A Very Stable Genius( Donald J. Trump's Testing of America)(10)
Author: Philip Rucker

   Compounding the challenges Tillerson and Kelly confronted was the fact that Kushner was operating as an interlocutor with Mexico outside the boundaries of the State Department or the National Security Council. This arrangement not only smacked of nepotism but also undermined lines of authority, creating confusion for other officials in the government as well as for foreign diplomats. Mexican foreign minister Luis Videgaray, however, cultivated a friendship with Kushner during the campaign, and in the fraught early months of Trump’s presidency Videgaray would lean on Kushner as a troubleshooter.

   In Mexico City on February 26, as Tillerson and Kelly believed they had reached a kumbaya moment in face-to-face meetings with their counterparts, Trump let the world know who was in charge. In what had become a startling new trend in the White House, the president let the cameras roll as he spoke off the cuff in meetings. At his 10:30 a.m. meeting with two dozen U.S. manufacturing executives in the State Dining Room, Trump applauded his administration’s decision to launch a “military operation” to deport criminals who had snuck illegally into the country and Kelly’s work to stop “really bad dudes” from crossing the border. “All of a sudden, for the first time, we’re getting gang members out, we’re getting drug lords out, we’re getting really bad dudes out of this country—and at a rate that nobody’s ever seen before,” Trump said. “And it’s a military operation.”

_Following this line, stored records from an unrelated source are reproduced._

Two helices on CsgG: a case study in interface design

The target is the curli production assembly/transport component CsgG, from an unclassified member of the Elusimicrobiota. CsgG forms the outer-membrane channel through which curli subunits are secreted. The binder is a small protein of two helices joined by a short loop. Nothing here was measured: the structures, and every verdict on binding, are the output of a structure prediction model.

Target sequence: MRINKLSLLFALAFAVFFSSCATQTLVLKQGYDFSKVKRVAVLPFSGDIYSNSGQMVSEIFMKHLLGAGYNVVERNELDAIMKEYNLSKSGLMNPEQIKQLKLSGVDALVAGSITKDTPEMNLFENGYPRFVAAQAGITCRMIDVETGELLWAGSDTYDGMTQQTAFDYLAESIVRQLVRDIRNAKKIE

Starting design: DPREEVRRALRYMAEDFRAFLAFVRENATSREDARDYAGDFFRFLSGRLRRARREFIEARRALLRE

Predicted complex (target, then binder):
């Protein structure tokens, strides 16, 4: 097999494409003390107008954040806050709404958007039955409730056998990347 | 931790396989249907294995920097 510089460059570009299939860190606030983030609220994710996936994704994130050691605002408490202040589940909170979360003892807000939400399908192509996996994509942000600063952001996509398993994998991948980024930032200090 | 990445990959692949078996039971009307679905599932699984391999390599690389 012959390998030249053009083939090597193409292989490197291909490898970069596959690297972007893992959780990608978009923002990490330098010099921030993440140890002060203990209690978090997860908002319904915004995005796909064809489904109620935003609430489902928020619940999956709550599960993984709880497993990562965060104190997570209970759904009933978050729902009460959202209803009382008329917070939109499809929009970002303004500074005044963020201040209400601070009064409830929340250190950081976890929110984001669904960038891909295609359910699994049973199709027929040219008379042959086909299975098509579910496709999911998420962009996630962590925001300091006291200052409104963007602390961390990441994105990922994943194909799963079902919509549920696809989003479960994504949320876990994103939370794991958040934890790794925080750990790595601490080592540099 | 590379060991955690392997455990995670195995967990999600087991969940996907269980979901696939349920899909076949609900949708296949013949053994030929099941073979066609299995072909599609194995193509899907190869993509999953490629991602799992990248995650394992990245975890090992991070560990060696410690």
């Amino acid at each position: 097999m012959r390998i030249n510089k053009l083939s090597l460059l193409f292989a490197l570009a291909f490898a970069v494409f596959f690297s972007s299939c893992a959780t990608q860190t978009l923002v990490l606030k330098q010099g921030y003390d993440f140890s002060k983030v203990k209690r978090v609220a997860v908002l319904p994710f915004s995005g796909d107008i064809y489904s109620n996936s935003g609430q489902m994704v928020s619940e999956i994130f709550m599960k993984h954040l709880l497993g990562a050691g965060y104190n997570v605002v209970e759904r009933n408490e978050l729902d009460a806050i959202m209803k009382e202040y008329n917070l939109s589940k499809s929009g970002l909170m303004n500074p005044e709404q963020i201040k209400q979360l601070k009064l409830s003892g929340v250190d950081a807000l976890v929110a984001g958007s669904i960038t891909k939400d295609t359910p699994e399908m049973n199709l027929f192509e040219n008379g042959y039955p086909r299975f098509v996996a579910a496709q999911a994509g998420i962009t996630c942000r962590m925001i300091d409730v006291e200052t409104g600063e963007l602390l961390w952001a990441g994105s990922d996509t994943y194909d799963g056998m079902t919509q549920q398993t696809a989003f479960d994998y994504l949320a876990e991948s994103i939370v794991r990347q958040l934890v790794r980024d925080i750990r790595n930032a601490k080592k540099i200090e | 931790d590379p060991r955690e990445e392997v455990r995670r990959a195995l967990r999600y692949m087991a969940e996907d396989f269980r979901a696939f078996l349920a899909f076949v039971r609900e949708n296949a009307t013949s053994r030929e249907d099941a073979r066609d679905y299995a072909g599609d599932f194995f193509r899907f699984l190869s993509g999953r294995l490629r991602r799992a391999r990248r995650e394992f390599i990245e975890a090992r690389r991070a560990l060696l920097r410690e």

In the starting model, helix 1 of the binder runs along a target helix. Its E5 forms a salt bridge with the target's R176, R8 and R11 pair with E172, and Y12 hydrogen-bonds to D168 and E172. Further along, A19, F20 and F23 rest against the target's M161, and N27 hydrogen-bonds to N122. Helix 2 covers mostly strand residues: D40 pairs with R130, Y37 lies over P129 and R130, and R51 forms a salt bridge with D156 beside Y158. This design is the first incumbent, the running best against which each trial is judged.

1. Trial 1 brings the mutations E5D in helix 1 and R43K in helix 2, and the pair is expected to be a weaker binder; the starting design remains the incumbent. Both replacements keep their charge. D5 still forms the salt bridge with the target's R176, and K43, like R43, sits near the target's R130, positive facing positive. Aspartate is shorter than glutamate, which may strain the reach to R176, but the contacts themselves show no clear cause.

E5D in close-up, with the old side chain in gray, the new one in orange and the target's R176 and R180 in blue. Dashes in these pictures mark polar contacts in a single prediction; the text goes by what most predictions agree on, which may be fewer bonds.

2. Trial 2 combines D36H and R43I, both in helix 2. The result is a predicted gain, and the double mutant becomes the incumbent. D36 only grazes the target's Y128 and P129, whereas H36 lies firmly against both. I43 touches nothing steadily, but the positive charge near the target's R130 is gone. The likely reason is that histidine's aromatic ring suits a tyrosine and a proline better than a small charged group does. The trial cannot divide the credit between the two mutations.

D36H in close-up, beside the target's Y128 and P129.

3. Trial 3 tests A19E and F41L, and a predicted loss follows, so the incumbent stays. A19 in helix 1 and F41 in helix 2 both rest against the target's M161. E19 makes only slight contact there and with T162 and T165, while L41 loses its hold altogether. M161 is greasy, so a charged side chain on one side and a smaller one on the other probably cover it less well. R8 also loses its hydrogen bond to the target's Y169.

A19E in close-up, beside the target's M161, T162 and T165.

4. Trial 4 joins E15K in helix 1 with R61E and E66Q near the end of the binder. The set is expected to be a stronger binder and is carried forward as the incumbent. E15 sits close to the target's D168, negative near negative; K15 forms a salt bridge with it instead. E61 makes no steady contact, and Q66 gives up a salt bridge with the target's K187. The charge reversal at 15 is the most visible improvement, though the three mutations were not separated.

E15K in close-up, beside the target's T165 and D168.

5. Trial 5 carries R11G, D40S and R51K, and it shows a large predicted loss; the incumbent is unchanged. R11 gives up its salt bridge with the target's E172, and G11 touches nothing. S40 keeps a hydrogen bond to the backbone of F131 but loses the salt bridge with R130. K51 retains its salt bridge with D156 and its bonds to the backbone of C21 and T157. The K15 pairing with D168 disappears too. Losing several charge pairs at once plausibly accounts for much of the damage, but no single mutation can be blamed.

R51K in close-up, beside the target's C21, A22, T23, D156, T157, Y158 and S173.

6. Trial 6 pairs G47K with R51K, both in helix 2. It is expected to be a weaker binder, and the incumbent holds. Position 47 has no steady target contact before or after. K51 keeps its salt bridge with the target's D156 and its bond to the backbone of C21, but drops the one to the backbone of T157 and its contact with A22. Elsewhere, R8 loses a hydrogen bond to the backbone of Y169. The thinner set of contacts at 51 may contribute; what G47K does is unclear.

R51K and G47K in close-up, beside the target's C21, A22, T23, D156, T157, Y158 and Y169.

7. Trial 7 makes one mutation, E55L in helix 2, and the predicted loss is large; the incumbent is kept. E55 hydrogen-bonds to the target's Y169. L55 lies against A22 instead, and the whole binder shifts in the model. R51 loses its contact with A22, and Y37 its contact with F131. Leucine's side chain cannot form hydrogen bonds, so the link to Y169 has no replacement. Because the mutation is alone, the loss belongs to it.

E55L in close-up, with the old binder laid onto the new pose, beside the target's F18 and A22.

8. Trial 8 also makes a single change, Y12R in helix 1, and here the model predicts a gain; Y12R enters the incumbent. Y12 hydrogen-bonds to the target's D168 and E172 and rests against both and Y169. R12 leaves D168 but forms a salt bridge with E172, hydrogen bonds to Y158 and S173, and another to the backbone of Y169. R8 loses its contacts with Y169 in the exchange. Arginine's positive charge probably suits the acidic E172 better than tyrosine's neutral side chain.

   Though the White House and Kelly’s office had both denied they would deploy the military, nobody was entirely sure what the fledgling administration might ultimately do. After all, the travel ban had been launched without any warning. The president’s remarks became breaking news bulletins.

   At this very moment, Tillerson and Kelly were at their hotel preparing to leave by motorcade for the official meetings with their Mexican hosts. Tillerson, who had been alerted to the news in Washington by his staff, ran into Kelly in the hotel hallway. “You’re never going to believe what the president just did,” Tillerson said. “He said he’s sending troops to the border.” They both knew the disaster rolling over them. The Mexican leaders were sure to be infuriated. Kelly closed his eyes and cursed. “Oh, fuck,” he said. Trump had just cut them off at the knees for the sake of the show, to look tough on television.

   Tillerson and Kelly had about an hour before they were scheduled to give a joint press conference with Videgaray and Mexican interior secretary Miguel Ángel Osorio Chong. When they arrived at the ministry for their meetings, the Americans found the Mexicans stunned. Videgaray asked, “Was this a setup? Were Tillerson and Kelly in on this joke?” “Videgaray was saying, ‘What the hell? What are we going to do now?’” said one U.S. official present for the meetings. “It was very hard for them to believe this was not planned.”

   Tillerson and Kelly both insisted they knew nothing about it. Kelly was firm, telling the Mexican officials that the United States was not sending any troops. Still, Osorio Chong was stone-faced as he cited chapter and verse of the Mexican Constitution. “Let me explain to you why this is never going to happen,” the interior secretary said, assuring the Americans his country’s laws prohibit U.S. troops from coming onto Mexican soil.

   The Mexicans kept their composure, which Kelly and Tillerson considered a gift. Setting aside the craziness from Trump, the Mexican leaders appeared to be working overtime to keep their eyes on the bigger prize: a productive working relationship with the United States, almost in spite of its president. When Kelly and Tillerson were done assuring the Mexicans in private, Kelly went to clean up the public mess. “Give me my binder,” he told David Lapan, his communications director. He wanted the folder where he kept his prepared remarks. “I need to make some changes.”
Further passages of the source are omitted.